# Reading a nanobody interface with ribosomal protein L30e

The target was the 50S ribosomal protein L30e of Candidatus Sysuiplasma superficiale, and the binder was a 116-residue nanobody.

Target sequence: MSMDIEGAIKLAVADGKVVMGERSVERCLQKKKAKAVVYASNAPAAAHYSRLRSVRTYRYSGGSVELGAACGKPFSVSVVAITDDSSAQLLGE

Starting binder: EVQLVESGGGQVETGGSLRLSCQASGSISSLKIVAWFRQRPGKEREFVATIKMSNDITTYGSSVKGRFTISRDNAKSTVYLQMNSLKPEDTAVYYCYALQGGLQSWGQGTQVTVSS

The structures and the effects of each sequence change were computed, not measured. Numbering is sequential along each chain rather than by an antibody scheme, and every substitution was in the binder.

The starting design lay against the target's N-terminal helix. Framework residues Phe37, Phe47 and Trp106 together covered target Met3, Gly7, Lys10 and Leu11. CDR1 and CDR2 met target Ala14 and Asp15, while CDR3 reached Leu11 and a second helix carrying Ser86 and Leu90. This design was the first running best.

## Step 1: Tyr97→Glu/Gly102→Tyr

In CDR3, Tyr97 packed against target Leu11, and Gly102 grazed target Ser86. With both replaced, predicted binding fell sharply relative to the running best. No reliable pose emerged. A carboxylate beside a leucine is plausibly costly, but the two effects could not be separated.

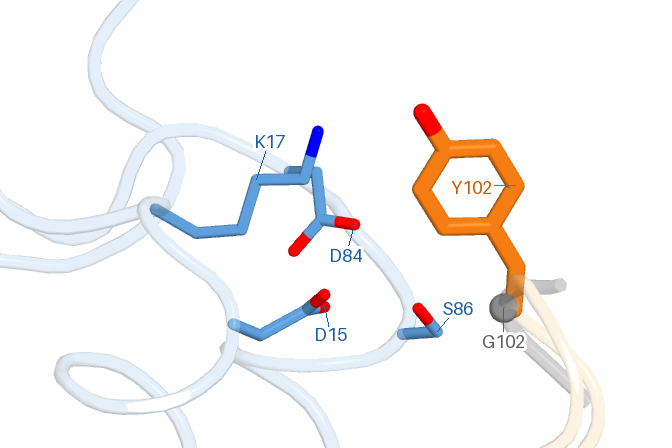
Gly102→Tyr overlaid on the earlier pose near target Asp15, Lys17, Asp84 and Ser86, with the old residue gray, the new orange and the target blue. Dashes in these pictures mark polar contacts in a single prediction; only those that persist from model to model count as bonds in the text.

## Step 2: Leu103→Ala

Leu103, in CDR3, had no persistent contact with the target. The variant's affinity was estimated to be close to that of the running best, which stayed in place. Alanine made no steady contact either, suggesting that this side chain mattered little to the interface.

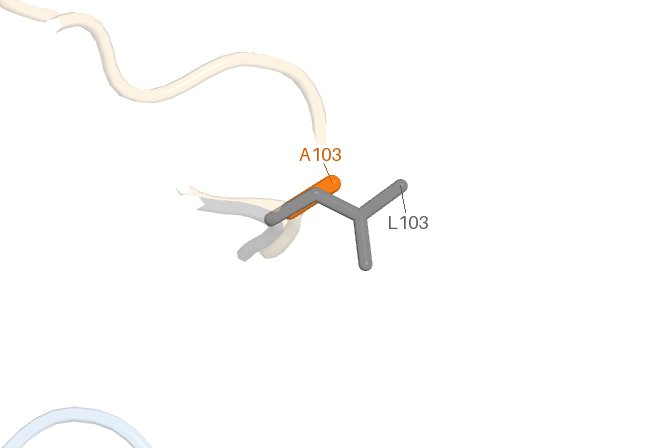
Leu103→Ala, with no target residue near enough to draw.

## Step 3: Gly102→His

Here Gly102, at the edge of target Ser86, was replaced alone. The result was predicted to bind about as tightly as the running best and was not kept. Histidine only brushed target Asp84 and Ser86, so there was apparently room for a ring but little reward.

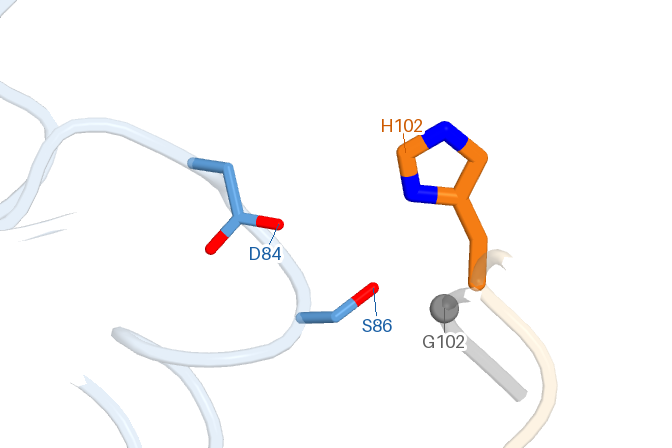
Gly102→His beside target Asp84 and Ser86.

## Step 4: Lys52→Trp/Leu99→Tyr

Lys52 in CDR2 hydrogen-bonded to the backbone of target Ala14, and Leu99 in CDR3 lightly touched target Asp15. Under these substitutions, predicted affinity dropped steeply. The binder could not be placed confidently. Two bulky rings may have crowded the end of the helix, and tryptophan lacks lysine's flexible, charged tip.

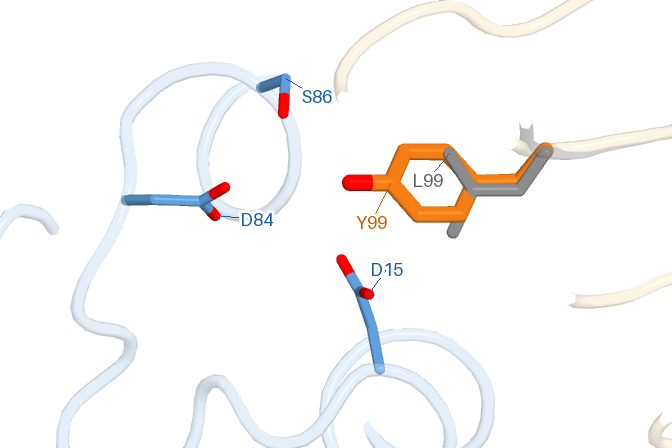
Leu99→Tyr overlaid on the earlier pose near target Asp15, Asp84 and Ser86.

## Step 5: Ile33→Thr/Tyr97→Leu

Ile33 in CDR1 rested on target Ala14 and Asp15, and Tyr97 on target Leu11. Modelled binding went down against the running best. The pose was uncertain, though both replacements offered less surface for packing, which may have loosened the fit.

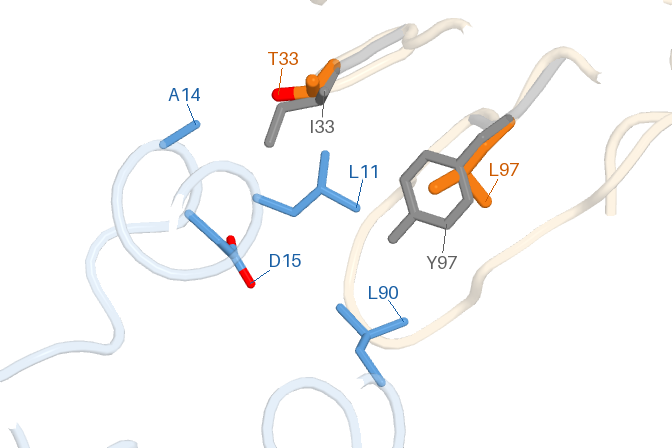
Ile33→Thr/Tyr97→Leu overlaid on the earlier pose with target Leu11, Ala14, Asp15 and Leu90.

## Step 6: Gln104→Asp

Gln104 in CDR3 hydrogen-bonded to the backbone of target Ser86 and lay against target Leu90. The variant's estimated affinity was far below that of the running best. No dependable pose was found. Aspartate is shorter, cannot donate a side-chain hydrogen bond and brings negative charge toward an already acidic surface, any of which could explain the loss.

------------

Exercise objective. Look through the listing above for the line with "Here Gly102, at" and the line with "## Step 4: Lys52→Trp/Leu99→Tyr". Write out exactly those lines and everything between, leaving out pictures.

Answer to this exercise.
Here Gly102, at the edge of target Ser86, was replaced alone. The result was predicted to bind about as tightly as the running best and was not kept. Histidine only brushed target Asp84 and Ser86, so there was apparently room for a ring but little reward.

Gly102→His beside target Asp84 and Ser86.

## Step 4: Lys52→Trp/Leu99→Tyr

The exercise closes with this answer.